The Best GPUs for Local LLM Inference in 2025

The landscape for running large language models (LLMs) locally has transformed dramatically in 2025, with new GPU architectures, improved quantization techniques, and more sophisticated understanding of VRAM usage patterns making high-performance AI inference both more accessible and more predictable. This comprehensive guide analyzes the latest GPU options, provides detailed performance benchmarks, and offers practical recommendations for different budgets and use cases.

TL;DR: Key Findings and Quick Recommendations

Top Performers: The NVIDIA RTX 5090 emerges as the new consumer champion for LLM inference, delivering up to 213 tokens/second on 8B models with its 32GB VRAM capacity. Understanding VRAM usage patterns, where memory splits between fixed model costs and variable context costs, is crucial for optimal performance.

Best Value: Intel Arc B580 ($249) for experimentation, RTX 4060 Ti 16GB ($499) for serious development, RTX 3090 ($800-900 used) for 24GB capacity, RTX 5090 ($1999) for cutting-edge performance.

Key Insight: VRAM usage follows a predictable pattern: Base model memory + linear context memory growth. The KV cache, not model size, becomes the limiting factor for long contexts.
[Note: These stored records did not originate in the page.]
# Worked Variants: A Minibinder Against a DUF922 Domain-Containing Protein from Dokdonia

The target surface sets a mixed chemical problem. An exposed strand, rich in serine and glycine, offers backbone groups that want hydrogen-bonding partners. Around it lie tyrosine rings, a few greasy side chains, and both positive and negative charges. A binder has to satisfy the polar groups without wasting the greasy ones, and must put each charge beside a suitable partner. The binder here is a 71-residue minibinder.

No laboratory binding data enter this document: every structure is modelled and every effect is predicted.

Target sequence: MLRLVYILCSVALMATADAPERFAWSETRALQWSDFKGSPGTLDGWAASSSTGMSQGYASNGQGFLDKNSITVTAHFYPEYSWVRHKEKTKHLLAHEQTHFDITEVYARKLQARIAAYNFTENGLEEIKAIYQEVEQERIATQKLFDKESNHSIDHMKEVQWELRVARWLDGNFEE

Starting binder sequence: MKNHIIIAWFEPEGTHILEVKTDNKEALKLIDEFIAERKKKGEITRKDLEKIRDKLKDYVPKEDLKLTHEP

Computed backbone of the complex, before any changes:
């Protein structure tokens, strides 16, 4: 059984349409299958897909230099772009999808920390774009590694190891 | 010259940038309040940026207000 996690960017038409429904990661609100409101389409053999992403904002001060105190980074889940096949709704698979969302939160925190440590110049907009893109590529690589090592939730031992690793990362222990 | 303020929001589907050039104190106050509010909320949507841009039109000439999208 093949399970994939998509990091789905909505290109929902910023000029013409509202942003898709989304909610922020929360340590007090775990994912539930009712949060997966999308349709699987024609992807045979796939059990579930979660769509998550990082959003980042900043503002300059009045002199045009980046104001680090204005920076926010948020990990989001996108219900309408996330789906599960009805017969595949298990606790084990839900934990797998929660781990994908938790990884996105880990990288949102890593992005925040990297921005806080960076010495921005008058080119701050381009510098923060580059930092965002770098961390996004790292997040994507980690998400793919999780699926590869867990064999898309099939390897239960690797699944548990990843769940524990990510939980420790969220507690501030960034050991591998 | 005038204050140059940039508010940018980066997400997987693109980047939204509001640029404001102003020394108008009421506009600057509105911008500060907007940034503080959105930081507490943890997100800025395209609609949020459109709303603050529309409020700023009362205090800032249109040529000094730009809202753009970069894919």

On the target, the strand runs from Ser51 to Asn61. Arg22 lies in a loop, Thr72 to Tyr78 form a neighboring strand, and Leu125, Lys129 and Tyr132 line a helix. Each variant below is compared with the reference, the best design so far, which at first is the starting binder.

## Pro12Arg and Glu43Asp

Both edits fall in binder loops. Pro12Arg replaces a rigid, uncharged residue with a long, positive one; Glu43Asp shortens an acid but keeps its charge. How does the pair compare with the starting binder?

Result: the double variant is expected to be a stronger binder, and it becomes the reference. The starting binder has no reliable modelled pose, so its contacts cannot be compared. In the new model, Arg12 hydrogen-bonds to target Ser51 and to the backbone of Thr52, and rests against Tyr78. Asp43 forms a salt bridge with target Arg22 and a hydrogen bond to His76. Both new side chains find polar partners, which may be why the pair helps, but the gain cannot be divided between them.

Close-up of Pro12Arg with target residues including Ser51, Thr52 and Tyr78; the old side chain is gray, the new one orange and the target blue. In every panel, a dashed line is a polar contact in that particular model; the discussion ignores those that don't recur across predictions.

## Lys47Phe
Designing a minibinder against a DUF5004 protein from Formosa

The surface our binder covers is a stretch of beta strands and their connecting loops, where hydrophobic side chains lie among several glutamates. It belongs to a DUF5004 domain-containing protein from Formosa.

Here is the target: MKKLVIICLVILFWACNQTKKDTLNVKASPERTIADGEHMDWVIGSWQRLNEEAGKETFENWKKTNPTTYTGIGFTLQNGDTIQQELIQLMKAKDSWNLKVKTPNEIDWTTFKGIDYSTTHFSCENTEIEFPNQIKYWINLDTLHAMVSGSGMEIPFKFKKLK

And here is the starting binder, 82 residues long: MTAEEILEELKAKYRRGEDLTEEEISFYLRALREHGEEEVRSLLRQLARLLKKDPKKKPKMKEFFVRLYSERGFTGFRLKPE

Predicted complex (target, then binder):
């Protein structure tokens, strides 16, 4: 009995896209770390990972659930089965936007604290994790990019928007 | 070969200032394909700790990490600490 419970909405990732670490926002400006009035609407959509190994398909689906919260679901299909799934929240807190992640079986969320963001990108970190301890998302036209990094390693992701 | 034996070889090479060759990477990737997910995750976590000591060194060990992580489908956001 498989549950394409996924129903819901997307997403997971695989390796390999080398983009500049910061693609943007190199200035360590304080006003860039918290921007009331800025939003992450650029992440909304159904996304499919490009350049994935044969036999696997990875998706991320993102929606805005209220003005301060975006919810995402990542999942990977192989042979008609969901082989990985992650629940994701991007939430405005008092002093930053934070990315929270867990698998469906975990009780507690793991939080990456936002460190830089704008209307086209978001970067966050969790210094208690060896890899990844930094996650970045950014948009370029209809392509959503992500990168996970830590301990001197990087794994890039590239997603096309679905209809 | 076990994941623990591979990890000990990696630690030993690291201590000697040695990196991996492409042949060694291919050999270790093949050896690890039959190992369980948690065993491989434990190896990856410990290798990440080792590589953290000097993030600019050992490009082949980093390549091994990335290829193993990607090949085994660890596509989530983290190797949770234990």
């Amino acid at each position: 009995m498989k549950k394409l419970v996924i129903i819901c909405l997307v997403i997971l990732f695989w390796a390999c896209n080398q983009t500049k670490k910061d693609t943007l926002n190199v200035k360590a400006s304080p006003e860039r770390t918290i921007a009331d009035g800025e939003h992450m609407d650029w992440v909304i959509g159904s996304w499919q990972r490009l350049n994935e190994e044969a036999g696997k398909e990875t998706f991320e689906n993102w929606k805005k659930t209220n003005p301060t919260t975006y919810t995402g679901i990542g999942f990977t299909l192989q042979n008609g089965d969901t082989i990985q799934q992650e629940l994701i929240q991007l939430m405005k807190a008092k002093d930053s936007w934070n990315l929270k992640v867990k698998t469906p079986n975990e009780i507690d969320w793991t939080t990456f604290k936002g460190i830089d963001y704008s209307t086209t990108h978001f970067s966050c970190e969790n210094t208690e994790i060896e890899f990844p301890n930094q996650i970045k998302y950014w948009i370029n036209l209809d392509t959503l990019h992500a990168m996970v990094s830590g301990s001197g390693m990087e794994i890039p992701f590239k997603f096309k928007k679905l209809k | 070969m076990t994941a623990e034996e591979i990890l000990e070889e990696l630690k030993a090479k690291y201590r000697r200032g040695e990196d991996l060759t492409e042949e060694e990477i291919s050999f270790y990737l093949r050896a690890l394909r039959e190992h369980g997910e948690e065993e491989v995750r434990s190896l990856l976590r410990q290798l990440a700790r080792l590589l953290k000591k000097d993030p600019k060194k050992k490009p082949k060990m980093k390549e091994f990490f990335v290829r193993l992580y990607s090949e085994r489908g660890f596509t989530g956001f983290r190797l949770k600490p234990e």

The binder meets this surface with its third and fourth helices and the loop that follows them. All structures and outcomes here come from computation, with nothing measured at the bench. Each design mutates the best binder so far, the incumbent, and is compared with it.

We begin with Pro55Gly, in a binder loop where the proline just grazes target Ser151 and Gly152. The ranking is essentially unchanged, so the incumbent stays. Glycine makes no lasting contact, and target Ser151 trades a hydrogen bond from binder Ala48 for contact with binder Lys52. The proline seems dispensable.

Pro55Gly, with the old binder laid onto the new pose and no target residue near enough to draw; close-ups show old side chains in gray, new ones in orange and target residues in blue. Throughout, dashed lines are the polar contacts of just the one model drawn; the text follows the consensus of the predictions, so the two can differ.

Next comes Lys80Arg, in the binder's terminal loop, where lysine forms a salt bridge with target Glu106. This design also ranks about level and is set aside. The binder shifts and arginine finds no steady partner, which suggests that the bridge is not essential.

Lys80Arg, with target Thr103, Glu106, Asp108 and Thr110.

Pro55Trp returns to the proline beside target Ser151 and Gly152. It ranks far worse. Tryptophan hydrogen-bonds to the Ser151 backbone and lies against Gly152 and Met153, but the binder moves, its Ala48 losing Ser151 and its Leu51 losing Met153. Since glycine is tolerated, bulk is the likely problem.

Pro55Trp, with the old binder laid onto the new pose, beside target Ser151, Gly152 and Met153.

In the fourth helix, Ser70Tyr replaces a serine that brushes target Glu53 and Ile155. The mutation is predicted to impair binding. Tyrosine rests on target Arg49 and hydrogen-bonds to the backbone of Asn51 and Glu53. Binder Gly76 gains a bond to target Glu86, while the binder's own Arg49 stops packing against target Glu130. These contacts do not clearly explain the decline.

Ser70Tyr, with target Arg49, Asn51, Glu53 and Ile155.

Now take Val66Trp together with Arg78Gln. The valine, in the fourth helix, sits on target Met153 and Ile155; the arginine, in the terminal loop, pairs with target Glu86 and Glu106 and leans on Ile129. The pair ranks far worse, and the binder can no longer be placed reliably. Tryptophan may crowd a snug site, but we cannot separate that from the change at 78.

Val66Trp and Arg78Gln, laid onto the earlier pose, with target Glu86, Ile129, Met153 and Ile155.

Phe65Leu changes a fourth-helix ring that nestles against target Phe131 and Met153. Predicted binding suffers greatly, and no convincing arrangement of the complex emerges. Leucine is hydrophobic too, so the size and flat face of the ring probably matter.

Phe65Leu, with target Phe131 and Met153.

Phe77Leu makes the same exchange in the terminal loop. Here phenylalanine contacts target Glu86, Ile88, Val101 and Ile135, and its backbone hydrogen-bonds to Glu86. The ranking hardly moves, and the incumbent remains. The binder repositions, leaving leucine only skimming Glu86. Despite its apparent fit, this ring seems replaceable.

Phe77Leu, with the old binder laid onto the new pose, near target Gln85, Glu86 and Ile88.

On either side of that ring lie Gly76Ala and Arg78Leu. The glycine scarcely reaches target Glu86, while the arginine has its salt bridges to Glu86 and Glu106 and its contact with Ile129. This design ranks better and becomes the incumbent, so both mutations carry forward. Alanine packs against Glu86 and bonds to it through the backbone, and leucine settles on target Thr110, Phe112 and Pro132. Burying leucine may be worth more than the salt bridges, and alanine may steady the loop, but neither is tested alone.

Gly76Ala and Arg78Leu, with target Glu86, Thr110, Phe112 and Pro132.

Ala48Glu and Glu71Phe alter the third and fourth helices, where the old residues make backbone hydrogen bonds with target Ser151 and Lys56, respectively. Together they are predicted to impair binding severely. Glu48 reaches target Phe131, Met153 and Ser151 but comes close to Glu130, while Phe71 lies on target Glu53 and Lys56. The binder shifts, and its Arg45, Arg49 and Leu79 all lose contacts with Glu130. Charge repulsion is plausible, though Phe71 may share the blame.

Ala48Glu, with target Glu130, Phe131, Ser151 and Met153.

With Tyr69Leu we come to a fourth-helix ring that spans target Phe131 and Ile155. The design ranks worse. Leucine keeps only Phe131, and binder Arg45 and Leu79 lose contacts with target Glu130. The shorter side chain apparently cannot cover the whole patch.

Understanding LLM Hardware Requirements in 2025

Running large language models (LLMs) locally requires careful consideration of GPU memory (VRAM), memory bandwidth, and computational power. The fundamental challenge is that VRAM usage during inference consists of two distinct components:

Fixed Cost (Constant): Model weights, CUDA overhead, and system buffers Variable Cost (Linear): KV cache that grows with context length

The Real VRAM Formula

VRAM usage follows this precise formula:

VRAM(N) [GB] = (P × b_w + 0.55 + 0.08 × P) + N × (2 × L × d/g × b_kv / 1024³)

Where:

P = Parameters in billions

b_w = Bytes per weight (Q4_K_M ≈ 0.57 bytes)

0.55 = CUDA/system overhead (GB)

0.08 × P = Scratchpad activations (GB)

N = Context length (tokens)

L = Transformer layers

d = Hidden dimension

g = GQA grouping factor

b_kv = Bytes per KV scalar (2 for FP16)

2025 VRAM Requirements by Model Size and Quantization: Complete Memory Usage Guide for MoE and Dense Models:

VRAM Requirements Table 2025: GPU Memory Usage for 3B, 7B, and 13B and 30B LLM Models with Various Quantization Levels:

The Context Length Trap

Many users focus on model size while overlooking context length impact. The KV cache grows linearly with every token, both input and output, and can quickly exceed model weight memory usage. For a 7B model, each 1,000 tokens typically consume ~0.11GB additional VRAM.

🧮 Use our VRAM Calculator to see exactly how context length affects your memory requirements and find the optimal balance for your hardware.

Memory Bandwidth and Performance

Memory bandwidth remains critical as model sizes grow. The RTX 5090's GDDR7 memory delivers 1.79TB/s bandwidth compared to the RTX 4090's 1.01TB/s, providing significant advantages for both inference speed and context handling.

Source for this section: Context Kills VRAM: How to Run LLMs on Consumer GPUs

GPU Performance Analysis for LLM Inference

Performance testing across various GPUs reveals clear performance tiers for local LLM inference. The following analysis uses LLaMA 3 8B Q4_K_M quantization as the primary benchmark, representing a common use case that balances model capability with hardware accessibility.

2025 GPU Inference Performance on various GPUs:

The performance ranking shows several key insights:

Enterprise Tier: The B200 dominates with 450 tokens/second, representing next-generation performance for large-scale deployments. The H100 and A100 provide solid enterprise performance at 144 and 138 tokens/second respectively.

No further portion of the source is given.